## WHAT YOU WILL DO
Each entry below is to be reproduced exactly, though any pictures it holds must be omitted.

Records contained in a dataset
+--

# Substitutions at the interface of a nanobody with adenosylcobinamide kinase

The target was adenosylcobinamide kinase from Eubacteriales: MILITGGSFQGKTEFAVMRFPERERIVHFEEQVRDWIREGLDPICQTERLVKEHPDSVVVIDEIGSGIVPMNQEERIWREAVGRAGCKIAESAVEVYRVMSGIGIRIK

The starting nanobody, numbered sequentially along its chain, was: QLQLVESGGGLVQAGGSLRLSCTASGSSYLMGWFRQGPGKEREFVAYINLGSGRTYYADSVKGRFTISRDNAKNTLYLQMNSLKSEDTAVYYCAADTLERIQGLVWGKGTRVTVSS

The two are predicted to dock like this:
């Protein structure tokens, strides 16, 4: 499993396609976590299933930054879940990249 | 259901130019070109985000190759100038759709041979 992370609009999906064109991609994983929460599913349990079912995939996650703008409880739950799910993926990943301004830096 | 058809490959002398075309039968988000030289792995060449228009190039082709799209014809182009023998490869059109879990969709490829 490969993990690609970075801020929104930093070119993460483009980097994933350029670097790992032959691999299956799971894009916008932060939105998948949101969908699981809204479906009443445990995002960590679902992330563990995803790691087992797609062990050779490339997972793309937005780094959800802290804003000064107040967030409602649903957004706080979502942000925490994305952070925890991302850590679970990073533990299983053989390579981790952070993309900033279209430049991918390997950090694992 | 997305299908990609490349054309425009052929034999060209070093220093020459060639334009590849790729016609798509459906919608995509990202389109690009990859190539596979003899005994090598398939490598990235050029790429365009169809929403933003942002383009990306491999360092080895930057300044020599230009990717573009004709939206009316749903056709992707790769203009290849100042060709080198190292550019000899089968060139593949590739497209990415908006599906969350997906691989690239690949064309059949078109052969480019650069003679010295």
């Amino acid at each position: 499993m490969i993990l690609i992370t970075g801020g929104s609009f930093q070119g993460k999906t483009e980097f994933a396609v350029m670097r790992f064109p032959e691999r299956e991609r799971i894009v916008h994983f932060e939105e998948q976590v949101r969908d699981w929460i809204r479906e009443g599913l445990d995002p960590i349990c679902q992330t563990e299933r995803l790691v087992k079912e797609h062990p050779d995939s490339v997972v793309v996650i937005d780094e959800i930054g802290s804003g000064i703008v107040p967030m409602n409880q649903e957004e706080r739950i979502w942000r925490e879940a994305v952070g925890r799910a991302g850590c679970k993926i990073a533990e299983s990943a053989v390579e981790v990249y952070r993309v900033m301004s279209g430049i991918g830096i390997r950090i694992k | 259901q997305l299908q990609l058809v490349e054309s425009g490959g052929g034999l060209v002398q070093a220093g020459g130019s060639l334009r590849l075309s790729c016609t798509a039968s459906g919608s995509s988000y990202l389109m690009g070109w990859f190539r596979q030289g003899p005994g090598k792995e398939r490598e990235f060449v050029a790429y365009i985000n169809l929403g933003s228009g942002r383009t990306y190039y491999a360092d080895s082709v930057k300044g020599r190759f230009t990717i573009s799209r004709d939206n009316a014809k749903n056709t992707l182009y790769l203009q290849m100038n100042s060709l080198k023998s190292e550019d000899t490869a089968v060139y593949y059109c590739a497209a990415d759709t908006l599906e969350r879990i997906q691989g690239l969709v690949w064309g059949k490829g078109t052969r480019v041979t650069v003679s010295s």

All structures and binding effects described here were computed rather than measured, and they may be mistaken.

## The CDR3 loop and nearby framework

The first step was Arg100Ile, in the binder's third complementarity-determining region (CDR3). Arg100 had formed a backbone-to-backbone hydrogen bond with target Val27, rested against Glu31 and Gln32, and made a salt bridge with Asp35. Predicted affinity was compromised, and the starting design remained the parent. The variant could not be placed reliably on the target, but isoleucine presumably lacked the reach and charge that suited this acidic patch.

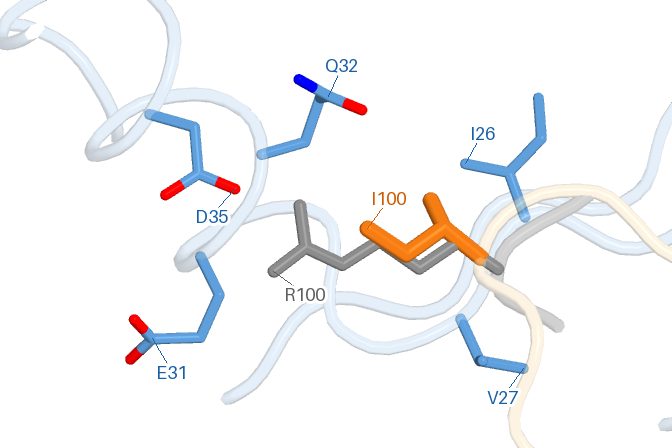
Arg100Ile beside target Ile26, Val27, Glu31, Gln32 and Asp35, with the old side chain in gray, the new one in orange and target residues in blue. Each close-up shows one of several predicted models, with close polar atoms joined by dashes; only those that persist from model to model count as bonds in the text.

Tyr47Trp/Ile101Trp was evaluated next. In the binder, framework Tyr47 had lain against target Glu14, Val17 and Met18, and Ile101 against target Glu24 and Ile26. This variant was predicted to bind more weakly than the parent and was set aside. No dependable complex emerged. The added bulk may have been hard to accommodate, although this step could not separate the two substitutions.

+--

## EXPECTED ANSWER
# Substitutions at the interface of a nanobody with adenosylcobinamide kinase

The target was adenosylcobinamide kinase from Eubacteriales: MILITGGSFQGKTEFAVMRFPERERIVHFEEQVRDWIREGLDPICQTERLVKEHPDSVVVIDEIGSGIVPMNQEERIWREAVGRAGCKIAESAVEVYRVMSGIGIRIK

The starting nanobody, numbered sequentially along its chain, was: QLQLVESGGGLVQAGGSLRLSCTASGSSYLMGWFRQGPGKEREFVAYINLGSGRTYYADSVKGRFTISRDNAKNTLYLQMNSLKSEDTAVYYCAADTLERIQGLVWGKGTRVTVSS

The two are predicted to dock like this:
């Protein structure tokens, strides 16, 4: 499993396609976590299933930054879940990249 | 259901130019070109985000190759100038759709041979 992370609009999906064109991609994983929460599913349990079912995939996650703008409880739950799910993926990943301004830096 | 058809490959002398075309039968988000030289792995060449228009190039082709799209014809182009023998490869059109879990969709490829 490969993990690609970075801020929104930093070119993460483009980097994933350029670097790992032959691999299956799971894009916008932060939105998948949101969908699981809204479906009443445990995002960590679902992330563990995803790691087992797609062990050779490339997972793309937005780094959800802290804003000064107040967030409602649903957004706080979502942000925490994305952070925890991302850590679970990073533990299983053989390579981790952070993309900033279209430049991918390997950090694992 | 997305299908990609490349054309425009052929034999060209070093220093020459060639334009590849790729016609798509459906919608995509990202389109690009990859190539596979003899005994090598398939490598990235050029790429365009169809929403933003942002383009990306491999360092080895930057300044020599230009990717573009004709939206009316749903056709992707790769203009290849100042060709080198190292550019000899089968060139593949590739497209990415908006599906969350997906691989690239690949064309059949078109052969480019650069003679010295």
């Amino acid at each position: 499993m490969i993990l690609i992370t970075g801020g929104s609009f930093q070119g993460k999906t483009e980097f994933a396609v350029m670097r790992f064109p032959e691999r299956e991609r799971i894009v916008h994983f932060e939105e998948q976590v949101r969908d699981w929460i809204r479906e009443g599913l445990d995002p960590i349990c679902q992330t563990e299933r995803l790691v087992k079912e797609h062990p050779d995939s490339v997972v793309v996650i937005d780094e959800i930054g802290s804003g000064i703008v107040p967030m409602n409880q649903e957004e706080r739950i979502w942000r925490e879940a994305v952070g925890r799910a991302g850590c679970k993926i990073a533990e299983s990943a053989v390579e981790v990249y952070r993309v900033m301004s279209g430049i991918g830096i390997r950090i694992k | 259901q997305l299908q990609l058809v490349e054309s425009g490959g052929g034999l060209v002398q070093a220093g020459g130019s060639l334009r590849l075309s790729c016609t798509a039968s459906g919608s995509s988000y990202l389109m690009g070109w990859f190539r596979q030289g003899p005994g090598k792995e398939r490598e990235f060449v050029a790429y365009i985000n169809l929403g933003s228009g942002r383009t990306y190039y491999a360092d080895s082709v930057k300044g020599r190759f230009t990717i573009s799209r004709d939206n009316a014809k749903n056709t992707l182009y790769l203009q290849m100038n100042s060709l080198k023998s190292e550019d000899t490869a089968v060139y593949y059109c590739a497209a990415d759709t908006l599906e969350r879990i997906q691989g690239l969709v690949w064309g059949k490829g078109t052969r480019v041979t650069v003679s010295s």

All structures and binding effects described here were computed rather than measured, and they may be mistaken.

## The CDR3 loop and nearby framework

The first step was Arg100Ile, in the binder's third complementarity-determining region (CDR3). Arg100 had formed a backbone-to-backbone hydrogen bond with target Val27, rested against Glu31 and Gln32, and made a salt bridge with Asp35. Predicted affinity was compromised, and the starting design remained the parent. The variant could not be placed reliably on the target, but isoleucine presumably lacked the reach and charge that suited this acidic patch.

Arg100Ile beside target Ile26, Val27, Glu31, Gln32 and Asp35, with the old side chain in gray, the new one in orange and target residues in blue. Each close-up shows one of several predicted models, with close polar atoms joined by dashes; only those that persist from model to model count as bonds in the text.

Tyr47Trp/Ile101Trp was evaluated next. In the binder, framework Tyr47 had lain against target Glu14, Val17 and Met18, and Ile101 against target Glu24 and Ile26. This variant was predicted to bind more weakly than the parent and was set aside. No dependable complex emerged. The added bulk may have been hard to accommodate, although this step could not separate the two substitutions.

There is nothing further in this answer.